Regardez d’abord autour de vous
À remarquer
- Le fût cannelé de la tour
- La dalle à gauche de l’entrée
- La plaque dans le vestibule
- La galerie d’observation
L’histoire du lieu
Au milieu du dix-neuvième siècle, ce sommet s’appelait Loma Alta, « la haute colline ». San Francisco grandissait grâce à la ruée vers l’or, et le courrier, les marchandises et les personnes arrivaient par mer. Les journalistes spécialisés dans les nouvelles maritimes George Sweeney et Theodore Bowe gagnaient de l’argent en annonçant aux journaux et aux marchands, avant les autres, l’arrivée des navires. En mille huit cent quarante-neuf, ils installèrent ici un poste d’observation de deux étages et, au-dessus, un mât muni de deux leviers noirs mobiles.
Sweeney et Bowe publièrent un tableau de signaux. D’après la position des leviers, on pouvait distinguer depuis le front de mer et le quartier d’affaires un voilier, un bateau à vapeur à roues à aubes ou un navire qui avait besoin d’aide. Lorsqu’un paquebot postal apparaissait, un batelier employé par Sweeney et Bowe allait à sa rencontre dans la baie de San Francisco, prenait les documents, ramait jusqu’au quai et remettait le paquet à un messager à cheval. Les abonnés recevaient les nouvelles plusieurs heures avant que le navire n’achève sa route jusqu’au mouillage. Les journalistes et les commerçants payaient pour cette avance, et l’entreprise rapportait des bénéfices à ses propriétaires.

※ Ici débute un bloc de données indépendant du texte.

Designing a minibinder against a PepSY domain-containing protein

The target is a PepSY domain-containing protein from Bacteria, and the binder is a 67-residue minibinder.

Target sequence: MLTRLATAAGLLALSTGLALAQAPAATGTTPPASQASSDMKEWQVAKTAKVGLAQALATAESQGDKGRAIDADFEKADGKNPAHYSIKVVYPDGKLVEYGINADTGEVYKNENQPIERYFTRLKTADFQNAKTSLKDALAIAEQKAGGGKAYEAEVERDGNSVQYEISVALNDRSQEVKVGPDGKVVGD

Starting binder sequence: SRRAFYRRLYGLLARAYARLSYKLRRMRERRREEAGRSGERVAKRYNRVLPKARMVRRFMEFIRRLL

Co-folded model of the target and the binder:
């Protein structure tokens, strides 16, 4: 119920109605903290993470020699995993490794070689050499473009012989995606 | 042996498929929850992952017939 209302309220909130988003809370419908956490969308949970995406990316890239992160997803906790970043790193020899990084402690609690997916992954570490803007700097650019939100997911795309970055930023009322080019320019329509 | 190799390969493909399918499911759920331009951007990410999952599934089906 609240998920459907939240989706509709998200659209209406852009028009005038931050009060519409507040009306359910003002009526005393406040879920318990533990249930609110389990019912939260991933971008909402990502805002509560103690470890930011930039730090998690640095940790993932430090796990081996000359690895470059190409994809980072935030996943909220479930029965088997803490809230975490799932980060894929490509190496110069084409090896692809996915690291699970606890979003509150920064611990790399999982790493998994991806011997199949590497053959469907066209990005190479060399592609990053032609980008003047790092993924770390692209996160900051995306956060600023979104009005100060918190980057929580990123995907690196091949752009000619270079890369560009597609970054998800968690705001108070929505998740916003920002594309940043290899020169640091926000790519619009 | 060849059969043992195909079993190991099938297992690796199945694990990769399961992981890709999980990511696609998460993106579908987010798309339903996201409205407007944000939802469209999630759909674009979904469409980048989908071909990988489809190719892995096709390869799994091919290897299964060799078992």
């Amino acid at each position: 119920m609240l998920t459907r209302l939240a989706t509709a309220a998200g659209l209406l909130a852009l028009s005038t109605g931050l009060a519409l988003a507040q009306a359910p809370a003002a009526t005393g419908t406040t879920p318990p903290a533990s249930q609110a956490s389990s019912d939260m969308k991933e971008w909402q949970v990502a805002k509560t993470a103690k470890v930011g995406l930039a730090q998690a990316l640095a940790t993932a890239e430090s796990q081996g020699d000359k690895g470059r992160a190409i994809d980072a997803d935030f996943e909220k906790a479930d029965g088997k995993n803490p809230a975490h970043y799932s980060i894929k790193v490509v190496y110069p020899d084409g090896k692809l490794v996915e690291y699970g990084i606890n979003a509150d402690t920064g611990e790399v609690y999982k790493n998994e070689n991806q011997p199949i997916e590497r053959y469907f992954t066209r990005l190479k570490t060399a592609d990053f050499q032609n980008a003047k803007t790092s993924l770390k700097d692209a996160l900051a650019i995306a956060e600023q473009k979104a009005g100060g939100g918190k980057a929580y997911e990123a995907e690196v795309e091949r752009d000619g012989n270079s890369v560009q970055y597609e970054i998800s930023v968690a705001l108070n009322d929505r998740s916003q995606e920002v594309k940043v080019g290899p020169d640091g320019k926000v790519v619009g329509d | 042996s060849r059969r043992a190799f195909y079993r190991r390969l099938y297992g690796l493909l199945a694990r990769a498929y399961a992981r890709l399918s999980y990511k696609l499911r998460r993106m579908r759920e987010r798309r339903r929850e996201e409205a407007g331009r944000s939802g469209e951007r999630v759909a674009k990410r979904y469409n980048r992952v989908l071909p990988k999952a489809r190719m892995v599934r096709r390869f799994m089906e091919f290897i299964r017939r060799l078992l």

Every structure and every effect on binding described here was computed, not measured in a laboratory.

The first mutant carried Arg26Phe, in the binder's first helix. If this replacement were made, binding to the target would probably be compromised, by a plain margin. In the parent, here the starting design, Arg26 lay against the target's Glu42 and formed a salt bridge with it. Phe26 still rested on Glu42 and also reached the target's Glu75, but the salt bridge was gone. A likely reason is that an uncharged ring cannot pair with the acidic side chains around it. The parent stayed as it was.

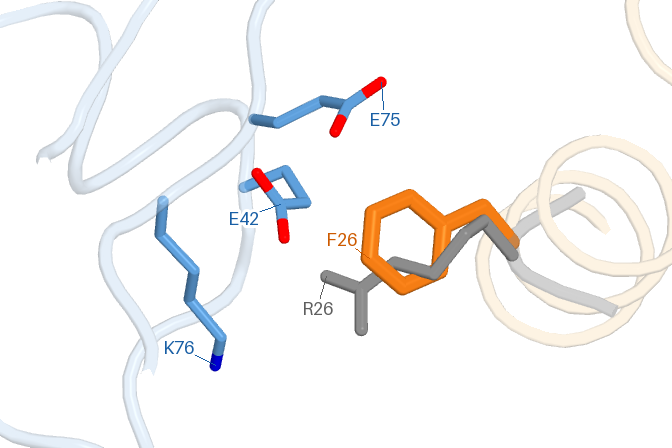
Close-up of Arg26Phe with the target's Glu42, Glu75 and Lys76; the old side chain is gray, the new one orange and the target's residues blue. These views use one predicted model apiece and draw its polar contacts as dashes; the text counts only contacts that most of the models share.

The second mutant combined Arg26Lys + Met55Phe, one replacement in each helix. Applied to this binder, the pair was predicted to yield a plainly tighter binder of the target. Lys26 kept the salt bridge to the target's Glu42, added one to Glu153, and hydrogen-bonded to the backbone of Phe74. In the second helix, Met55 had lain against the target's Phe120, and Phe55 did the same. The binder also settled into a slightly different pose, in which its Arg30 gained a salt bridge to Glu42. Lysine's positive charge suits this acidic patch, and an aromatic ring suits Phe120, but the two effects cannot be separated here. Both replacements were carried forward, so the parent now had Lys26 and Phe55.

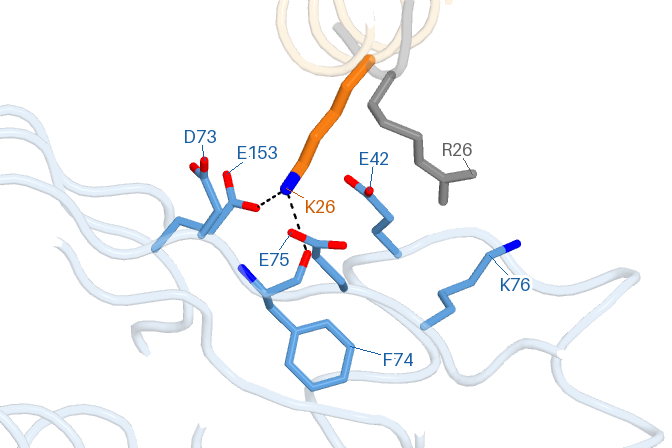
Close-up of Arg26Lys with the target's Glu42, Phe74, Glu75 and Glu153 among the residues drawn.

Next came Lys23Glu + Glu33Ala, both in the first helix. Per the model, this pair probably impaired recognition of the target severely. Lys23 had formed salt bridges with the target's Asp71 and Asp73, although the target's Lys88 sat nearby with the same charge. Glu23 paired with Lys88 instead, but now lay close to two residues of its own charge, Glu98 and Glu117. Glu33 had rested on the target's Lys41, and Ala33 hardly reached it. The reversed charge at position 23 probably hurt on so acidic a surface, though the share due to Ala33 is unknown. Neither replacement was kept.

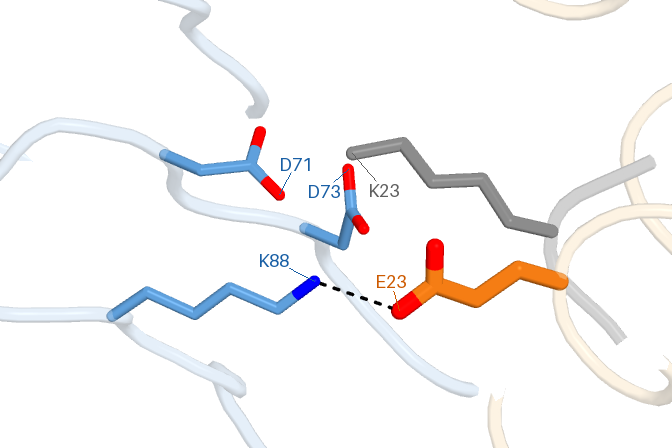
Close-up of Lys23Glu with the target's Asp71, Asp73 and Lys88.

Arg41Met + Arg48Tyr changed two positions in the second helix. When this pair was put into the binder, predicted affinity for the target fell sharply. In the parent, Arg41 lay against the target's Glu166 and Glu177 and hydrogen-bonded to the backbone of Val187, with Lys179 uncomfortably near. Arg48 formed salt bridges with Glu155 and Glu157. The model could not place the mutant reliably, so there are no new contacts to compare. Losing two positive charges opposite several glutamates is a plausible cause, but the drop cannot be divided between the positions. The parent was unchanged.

En mille huit cent cinquante et un, Sweeney et Bowe ouvrirent un poste d’observation éloigné près du cap Point Lobos. De là, le signal était transmis ici, au sommet, puis d’ici à la ville. Le brouillard rompait parfois cette chaîne. Deux ans plus tard, les entrepreneurs installèrent un télégraphe électrique de huit miles entre le cap et le centre-ville. Sweeney et Bowe continuèrent à vendre les informations par fil ; le poste équipé de leviers noirs devint inutile. La colline conserva le nom de Telegraph Hill.
Lorsque le poste ferma, les habitants rachetèrent les parcelles du sommet et, en mille huit cent soixante-seize, les cédèrent à San Francisco pour le Pioneer Park public. Un demi-siècle plus tard, un nouveau repère vertical apparut ici.

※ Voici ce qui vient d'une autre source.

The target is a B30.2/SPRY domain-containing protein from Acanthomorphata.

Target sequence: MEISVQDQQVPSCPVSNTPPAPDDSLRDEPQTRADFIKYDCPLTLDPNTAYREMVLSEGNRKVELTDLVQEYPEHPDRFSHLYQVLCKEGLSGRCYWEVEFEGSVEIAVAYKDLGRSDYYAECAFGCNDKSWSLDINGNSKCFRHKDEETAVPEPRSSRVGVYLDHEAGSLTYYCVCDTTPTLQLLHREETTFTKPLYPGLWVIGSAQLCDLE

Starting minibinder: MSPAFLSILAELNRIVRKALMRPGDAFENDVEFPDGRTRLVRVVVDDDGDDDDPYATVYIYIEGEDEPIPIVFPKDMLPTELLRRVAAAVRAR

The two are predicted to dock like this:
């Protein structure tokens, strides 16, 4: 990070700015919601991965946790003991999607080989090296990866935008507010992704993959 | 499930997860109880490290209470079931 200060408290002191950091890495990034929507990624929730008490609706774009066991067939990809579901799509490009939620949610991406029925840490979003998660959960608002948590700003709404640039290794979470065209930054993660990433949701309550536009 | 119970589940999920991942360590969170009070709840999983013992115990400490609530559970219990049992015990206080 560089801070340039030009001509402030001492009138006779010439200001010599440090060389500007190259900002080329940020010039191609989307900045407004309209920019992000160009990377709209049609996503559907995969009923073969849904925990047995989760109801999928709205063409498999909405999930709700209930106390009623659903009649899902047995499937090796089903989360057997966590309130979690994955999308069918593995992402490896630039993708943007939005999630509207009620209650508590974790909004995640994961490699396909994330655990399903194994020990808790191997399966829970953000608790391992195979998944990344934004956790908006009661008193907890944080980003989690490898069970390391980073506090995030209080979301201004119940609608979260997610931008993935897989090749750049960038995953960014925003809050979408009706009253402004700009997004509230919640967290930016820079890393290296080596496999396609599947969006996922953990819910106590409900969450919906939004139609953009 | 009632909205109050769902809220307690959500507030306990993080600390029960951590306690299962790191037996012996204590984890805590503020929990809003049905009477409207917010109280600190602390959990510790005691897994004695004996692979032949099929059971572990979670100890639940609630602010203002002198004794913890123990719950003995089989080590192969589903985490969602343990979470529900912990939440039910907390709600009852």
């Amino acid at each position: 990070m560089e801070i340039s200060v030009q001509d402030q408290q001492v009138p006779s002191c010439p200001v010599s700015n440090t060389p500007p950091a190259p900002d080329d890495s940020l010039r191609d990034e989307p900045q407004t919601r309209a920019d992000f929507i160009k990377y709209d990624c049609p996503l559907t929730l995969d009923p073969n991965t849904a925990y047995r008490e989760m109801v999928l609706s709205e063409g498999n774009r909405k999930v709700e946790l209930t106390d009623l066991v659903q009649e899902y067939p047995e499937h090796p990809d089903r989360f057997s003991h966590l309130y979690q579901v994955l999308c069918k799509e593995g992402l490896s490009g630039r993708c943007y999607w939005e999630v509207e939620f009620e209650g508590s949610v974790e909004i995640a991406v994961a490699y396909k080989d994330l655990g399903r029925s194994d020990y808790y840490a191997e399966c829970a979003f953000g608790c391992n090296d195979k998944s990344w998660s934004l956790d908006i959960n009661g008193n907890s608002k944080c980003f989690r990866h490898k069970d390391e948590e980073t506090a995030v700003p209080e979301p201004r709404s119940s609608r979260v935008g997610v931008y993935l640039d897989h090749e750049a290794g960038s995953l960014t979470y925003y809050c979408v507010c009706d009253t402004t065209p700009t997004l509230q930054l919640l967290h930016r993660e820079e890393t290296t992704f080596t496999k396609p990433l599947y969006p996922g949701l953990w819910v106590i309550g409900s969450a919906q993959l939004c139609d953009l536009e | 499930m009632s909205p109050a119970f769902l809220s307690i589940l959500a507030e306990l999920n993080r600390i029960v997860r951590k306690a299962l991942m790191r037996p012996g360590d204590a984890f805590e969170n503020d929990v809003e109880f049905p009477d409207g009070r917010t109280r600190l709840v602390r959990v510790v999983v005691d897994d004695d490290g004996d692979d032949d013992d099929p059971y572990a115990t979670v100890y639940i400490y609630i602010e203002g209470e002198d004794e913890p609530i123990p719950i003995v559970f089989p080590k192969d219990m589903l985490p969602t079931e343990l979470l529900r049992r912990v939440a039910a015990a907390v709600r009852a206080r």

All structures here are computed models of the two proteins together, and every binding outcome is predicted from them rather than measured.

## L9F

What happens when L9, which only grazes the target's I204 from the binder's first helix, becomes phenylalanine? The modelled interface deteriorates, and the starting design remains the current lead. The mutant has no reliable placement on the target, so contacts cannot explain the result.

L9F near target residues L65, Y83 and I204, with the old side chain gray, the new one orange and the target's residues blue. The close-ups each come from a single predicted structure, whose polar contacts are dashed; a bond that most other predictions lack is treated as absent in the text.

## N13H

Lillie Hitchcock Coit, riche mécène des brigades de pompiers volontaires, mourut en mille neuf cent vingt-neuf et légua à la ville un tiers de sa fortune pour l’embellir. Elle ne commanda pas de tour et n’indiqua pas précisément comment dépenser l’argent. Les commissaires municipaux choisirent le sommet de Telegraph Hill, et les architectes conçurent un mémorial en béton doté d’une galerie d’observation. Il fut achevé en mille neuf cent trente-trois et reçut le nom de Coit Tower, celui de la femme qui avait financé sa construction après sa mort.
Le lien entre Coit et les pompiers a fait naître la légende selon laquelle la tour aurait été conçue pour ressembler à l’embout d’un tuyau d’incendie. Les architectes l’ont nié : ils avaient choisi ce fût étroit et cannelé en raison de l’exiguïté du terrain et du budget limité. À gauche de l’entrée se trouve une dalle sur le legs de Coit, et une plaque dans le vestibule indique l’emplacement du poste de signalisation. Le petit bâtiment de deux étages, le mât et les leviers noirs mobiles ne sont plus là.
Sur place
La partie extérieure de l’arrêt peut être parcourue indépendamment des heures d’ouverture de la tour. Vérifiez séparément si l’intérieur et les fresques sont visibles ; la montée au sommet n’est pas indispensable au récit.